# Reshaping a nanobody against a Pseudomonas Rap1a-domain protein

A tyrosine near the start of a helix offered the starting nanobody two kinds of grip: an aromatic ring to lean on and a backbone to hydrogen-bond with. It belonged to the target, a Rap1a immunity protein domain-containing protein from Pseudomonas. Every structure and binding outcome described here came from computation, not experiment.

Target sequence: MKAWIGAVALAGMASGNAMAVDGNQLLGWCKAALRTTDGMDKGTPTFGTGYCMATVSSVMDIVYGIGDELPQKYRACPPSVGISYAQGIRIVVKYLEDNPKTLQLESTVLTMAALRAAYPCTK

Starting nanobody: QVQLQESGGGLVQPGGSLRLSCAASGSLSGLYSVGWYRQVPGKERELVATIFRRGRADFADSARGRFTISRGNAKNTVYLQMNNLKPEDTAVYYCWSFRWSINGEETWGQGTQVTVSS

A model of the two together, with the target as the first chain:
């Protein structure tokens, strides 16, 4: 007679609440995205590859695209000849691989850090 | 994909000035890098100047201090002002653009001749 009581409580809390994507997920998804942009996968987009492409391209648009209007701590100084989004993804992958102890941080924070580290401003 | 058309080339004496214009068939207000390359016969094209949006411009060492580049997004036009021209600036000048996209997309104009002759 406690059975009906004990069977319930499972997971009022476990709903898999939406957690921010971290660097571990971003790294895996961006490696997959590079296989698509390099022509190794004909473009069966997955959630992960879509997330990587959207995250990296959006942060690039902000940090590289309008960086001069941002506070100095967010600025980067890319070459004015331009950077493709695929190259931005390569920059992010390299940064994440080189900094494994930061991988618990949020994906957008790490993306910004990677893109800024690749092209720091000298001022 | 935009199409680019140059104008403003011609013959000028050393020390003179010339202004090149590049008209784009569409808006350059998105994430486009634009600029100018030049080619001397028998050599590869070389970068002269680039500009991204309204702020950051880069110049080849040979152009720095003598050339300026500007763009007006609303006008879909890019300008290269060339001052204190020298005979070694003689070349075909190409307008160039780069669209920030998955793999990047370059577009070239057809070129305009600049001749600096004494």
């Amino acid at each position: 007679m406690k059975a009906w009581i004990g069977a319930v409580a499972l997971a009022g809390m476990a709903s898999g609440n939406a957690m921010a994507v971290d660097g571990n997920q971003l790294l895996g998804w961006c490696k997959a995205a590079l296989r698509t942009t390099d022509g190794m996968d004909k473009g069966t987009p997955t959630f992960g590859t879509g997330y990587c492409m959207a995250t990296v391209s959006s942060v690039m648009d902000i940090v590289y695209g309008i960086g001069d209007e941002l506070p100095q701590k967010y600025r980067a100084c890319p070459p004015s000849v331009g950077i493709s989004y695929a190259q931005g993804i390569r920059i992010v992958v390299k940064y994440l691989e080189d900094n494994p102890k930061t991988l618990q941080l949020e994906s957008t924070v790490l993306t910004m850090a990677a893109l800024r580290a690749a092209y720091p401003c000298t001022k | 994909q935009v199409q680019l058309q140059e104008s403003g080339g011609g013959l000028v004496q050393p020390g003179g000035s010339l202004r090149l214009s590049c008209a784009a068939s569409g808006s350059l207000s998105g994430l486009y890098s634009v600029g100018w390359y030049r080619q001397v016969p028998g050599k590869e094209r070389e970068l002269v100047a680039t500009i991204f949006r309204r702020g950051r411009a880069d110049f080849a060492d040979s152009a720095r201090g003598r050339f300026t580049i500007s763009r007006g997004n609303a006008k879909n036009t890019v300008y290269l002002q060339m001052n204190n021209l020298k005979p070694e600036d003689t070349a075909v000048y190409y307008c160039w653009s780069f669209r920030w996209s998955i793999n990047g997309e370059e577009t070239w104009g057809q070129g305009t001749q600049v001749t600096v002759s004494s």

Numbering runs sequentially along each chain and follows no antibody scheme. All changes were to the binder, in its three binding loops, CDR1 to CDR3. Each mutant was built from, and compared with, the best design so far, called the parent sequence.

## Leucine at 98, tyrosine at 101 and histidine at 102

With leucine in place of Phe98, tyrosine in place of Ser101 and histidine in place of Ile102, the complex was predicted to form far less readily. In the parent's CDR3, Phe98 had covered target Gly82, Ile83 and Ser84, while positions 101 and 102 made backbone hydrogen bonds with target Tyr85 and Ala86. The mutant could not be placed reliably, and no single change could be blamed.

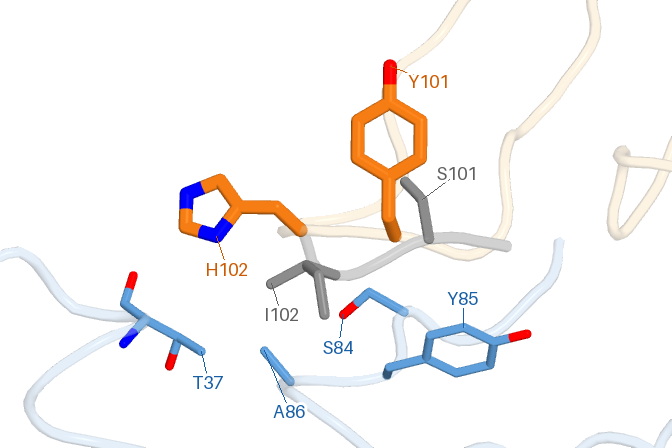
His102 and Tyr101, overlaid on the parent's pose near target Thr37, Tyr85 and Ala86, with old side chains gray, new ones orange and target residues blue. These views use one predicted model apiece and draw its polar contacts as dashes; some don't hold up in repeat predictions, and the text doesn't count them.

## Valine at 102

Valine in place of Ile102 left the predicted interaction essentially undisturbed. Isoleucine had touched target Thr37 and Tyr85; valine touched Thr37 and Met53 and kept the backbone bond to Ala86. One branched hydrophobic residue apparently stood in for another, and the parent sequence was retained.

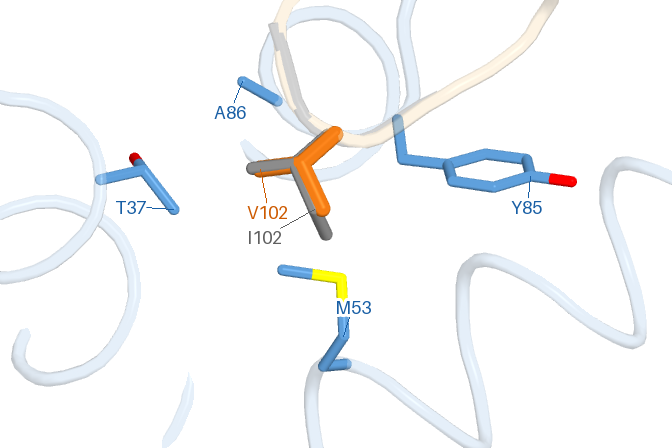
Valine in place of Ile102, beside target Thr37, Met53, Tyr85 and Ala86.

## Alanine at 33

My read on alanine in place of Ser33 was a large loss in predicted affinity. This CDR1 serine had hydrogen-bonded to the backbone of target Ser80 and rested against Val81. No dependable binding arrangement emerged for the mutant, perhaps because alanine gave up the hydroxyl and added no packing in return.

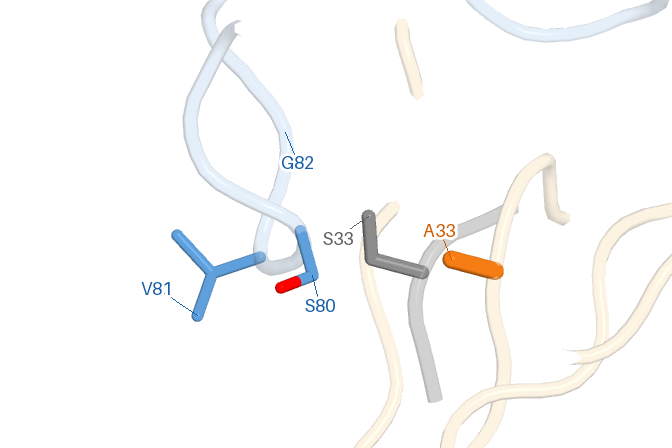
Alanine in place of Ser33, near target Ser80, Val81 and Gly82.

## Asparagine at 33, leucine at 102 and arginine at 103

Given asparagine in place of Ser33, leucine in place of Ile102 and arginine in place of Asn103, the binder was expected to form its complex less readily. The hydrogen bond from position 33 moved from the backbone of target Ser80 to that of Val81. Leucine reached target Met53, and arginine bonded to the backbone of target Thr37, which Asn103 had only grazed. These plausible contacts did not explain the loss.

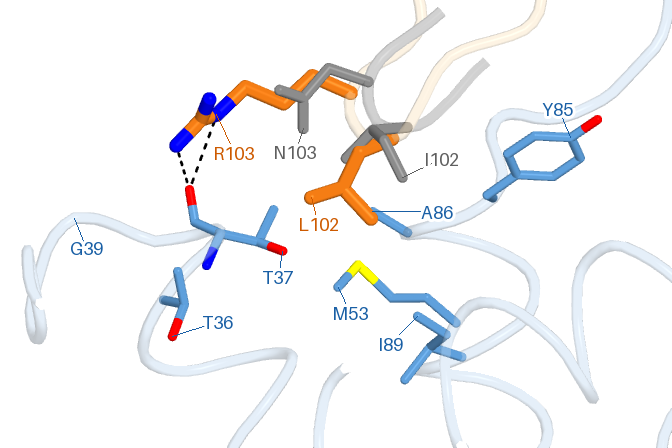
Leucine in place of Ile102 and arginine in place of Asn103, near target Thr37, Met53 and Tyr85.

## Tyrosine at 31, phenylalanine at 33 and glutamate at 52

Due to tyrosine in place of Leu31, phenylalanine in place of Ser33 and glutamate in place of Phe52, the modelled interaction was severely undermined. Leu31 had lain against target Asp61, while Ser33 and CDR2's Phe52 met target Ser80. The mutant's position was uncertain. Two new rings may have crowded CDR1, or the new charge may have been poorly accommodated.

*PROMPT*: The complete listing must be transcribed verbatim, and all pictures are to be omitted.

*OUTPUT*:
# Reshaping a nanobody against a Pseudomonas Rap1a-domain protein

A tyrosine near the start of a helix offered the starting nanobody two kinds of grip: an aromatic ring to lean on and a backbone to hydrogen-bond with. It belonged to the target, a Rap1a immunity protein domain-containing protein from Pseudomonas. Every structure and binding outcome described here came from computation, not experiment.

Target sequence: MKAWIGAVALAGMASGNAMAVDGNQLLGWCKAALRTTDGMDKGTPTFGTGYCMATVSSVMDIVYGIGDELPQKYRACPPSVGISYAQGIRIVVKYLEDNPKTLQLESTVLTMAALRAAYPCTK

Starting nanobody: QVQLQESGGGLVQPGGSLRLSCAASGSLSGLYSVGWYRQVPGKERELVATIFRRGRADFADSARGRFTISRGNAKNTVYLQMNNLKPEDTAVYYCWSFRWSINGEETWGQGTQVTVSS

A model of the two together, with the target as the first chain:
């Protein structure tokens, strides 16, 4: 007679609440995205590859695209000849691989850090 | 994909000035890098100047201090002002653009001749 009581409580809390994507997920998804942009996968987009492409391209648009209007701590100084989004993804992958102890941080924070580290401003 | 058309080339004496214009068939207000390359016969094209949006411009060492580049997004036009021209600036000048996209997309104009002759 406690059975009906004990069977319930499972997971009022476990709903898999939406957690921010971290660097571990971003790294895996961006490696997959590079296989698509390099022509190794004909473009069966997955959630992960879509997330990587959207995250990296959006942060690039902000940090590289309008960086001069941002506070100095967010600025980067890319070459004015331009950077493709695929190259931005390569920059992010390299940064994440080189900094494994930061991988618990949020994906957008790490993306910004990677893109800024690749092209720091000298001022 | 935009199409680019140059104008403003011609013959000028050393020390003179010339202004090149590049008209784009569409808006350059998105994430486009634009600029100018030049080619001397028998050599590869070389970068002269680039500009991204309204702020950051880069110049080849040979152009720095003598050339300026500007763009007006609303006008879909890019300008290269060339001052204190020298005979070694003689070349075909190409307008160039780069669209920030998955793999990047370059577009070239057809070129305009600049001749600096004494």
């Amino acid at each position: 007679m406690k059975a009906w009581i004990g069977a319930v409580a499972l997971a009022g809390m476990a709903s898999g609440n939406a957690m921010a994507v971290d660097g571990n997920q971003l790294l895996g998804w961006c490696k997959a995205a590079l296989r698509t942009t390099d022509g190794m996968d004909k473009g069966t987009p997955t959630f992960g590859t879509g997330y990587c492409m959207a995250t990296v391209s959006s942060v690039m648009d902000i940090v590289y695209g309008i960086g001069d209007e941002l506070p100095q701590k967010y600025r980067a100084c890319p070459p004015s000849v331009g950077i493709s989004y695929a190259q931005g993804i390569r920059i992010v992958v390299k940064y994440l691989e080189d900094n494994p102890k930061t991988l618990q941080l949020e994906s957008t924070v790490l993306t910004m850090a990677a893109l800024r580290a690749a092209y720091p401003c000298t001022k | 994909q935009v199409q680019l058309q140059e104008s403003g080339g011609g013959l000028v004496q050393p020390g003179g000035s010339l202004r090149l214009s590049c008209a784009a068939s569409g808006s350059l207000s998105g994430l486009y890098s634009v600029g100018w390359y030049r080619q001397v016969p028998g050599k590869e094209r070389e970068l002269v100047a680039t500009i991204f949006r309204r702020g950051r411009a880069d110049f080849a060492d040979s152009a720095r201090g003598r050339f300026t580049i500007s763009r007006g997004n609303a006008k879909n036009t890019v300008y290269l002002q060339m001052n204190n021209l020298k005979p070694e600036d003689t070349a075909v000048y190409y307008c160039w653009s780069f669209r920030w996209s998955i793999n990047g997309e370059e577009t070239w104009g057809q070129g305009t001749q600049v001749t600096v002759s004494s």

Numbering runs sequentially along each chain and follows no antibody scheme. All changes were to the binder, in its three binding loops, CDR1 to CDR3. Each mutant was built from, and compared with, the best design so far, called the parent sequence.

## Leucine at 98, tyrosine at 101 and histidine at 102

With leucine in place of Phe98, tyrosine in place of Ser101 and histidine in place of Ile102, the complex was predicted to form far less readily. In the parent's CDR3, Phe98 had covered target Gly82, Ile83 and Ser84, while positions 101 and 102 made backbone hydrogen bonds with target Tyr85 and Ala86. The mutant could not be placed reliably, and no single change could be blamed.

His102 and Tyr101, overlaid on the parent's pose near target Thr37, Tyr85 and Ala86, with old side chains gray, new ones orange and target residues blue. These views use one predicted model apiece and draw its polar contacts as dashes; some don't hold up in repeat predictions, and the text doesn't count them.

## Valine at 102

Valine in place of Ile102 left the predicted interaction essentially undisturbed. Isoleucine had touched target Thr37 and Tyr85; valine touched Thr37 and Met53 and kept the backbone bond to Ala86. One branched hydrophobic residue apparently stood in for another, and the parent sequence was retained.

Valine in place of Ile102, beside target Thr37, Met53, Tyr85 and Ala86.

## Alanine at 33

My read on alanine in place of Ser33 was a large loss in predicted affinity. This CDR1 serine had hydrogen-bonded to the backbone of target Ser80 and rested against Val81. No dependable binding arrangement emerged for the mutant, perhaps because alanine gave up the hydroxyl and added no packing in return.

Alanine in place of Ser33, near target Ser80, Val81 and Gly82.

## Asparagine at 33, leucine at 102 and arginine at 103

Given asparagine in place of Ser33, leucine in place of Ile102 and arginine in place of Asn103, the binder was expected to form its complex less readily. The hydrogen bond from position 33 moved from the backbone of target Ser80 to that of Val81. Leucine reached target Met53, and arginine bonded to the backbone of target Thr37, which Asn103 had only grazed. These plausible contacts did not explain the loss.

Leucine in place of Ile102 and arginine in place of Asn103, near target Thr37, Met53 and Tyr85.

## Tyrosine at 31, phenylalanine at 33 and glutamate at 52

Due to tyrosine in place of Leu31, phenylalanine in place of Ser33 and glutamate in place of Phe52, the modelled interaction was severely undermined. Leu31 had lain against target Asp61, while Ser33 and CDR2's Phe52 met target Ser80. The mutant's position was uncertain. Two new rings may have crowded CDR1, or the new charge may have been poorly accommodated.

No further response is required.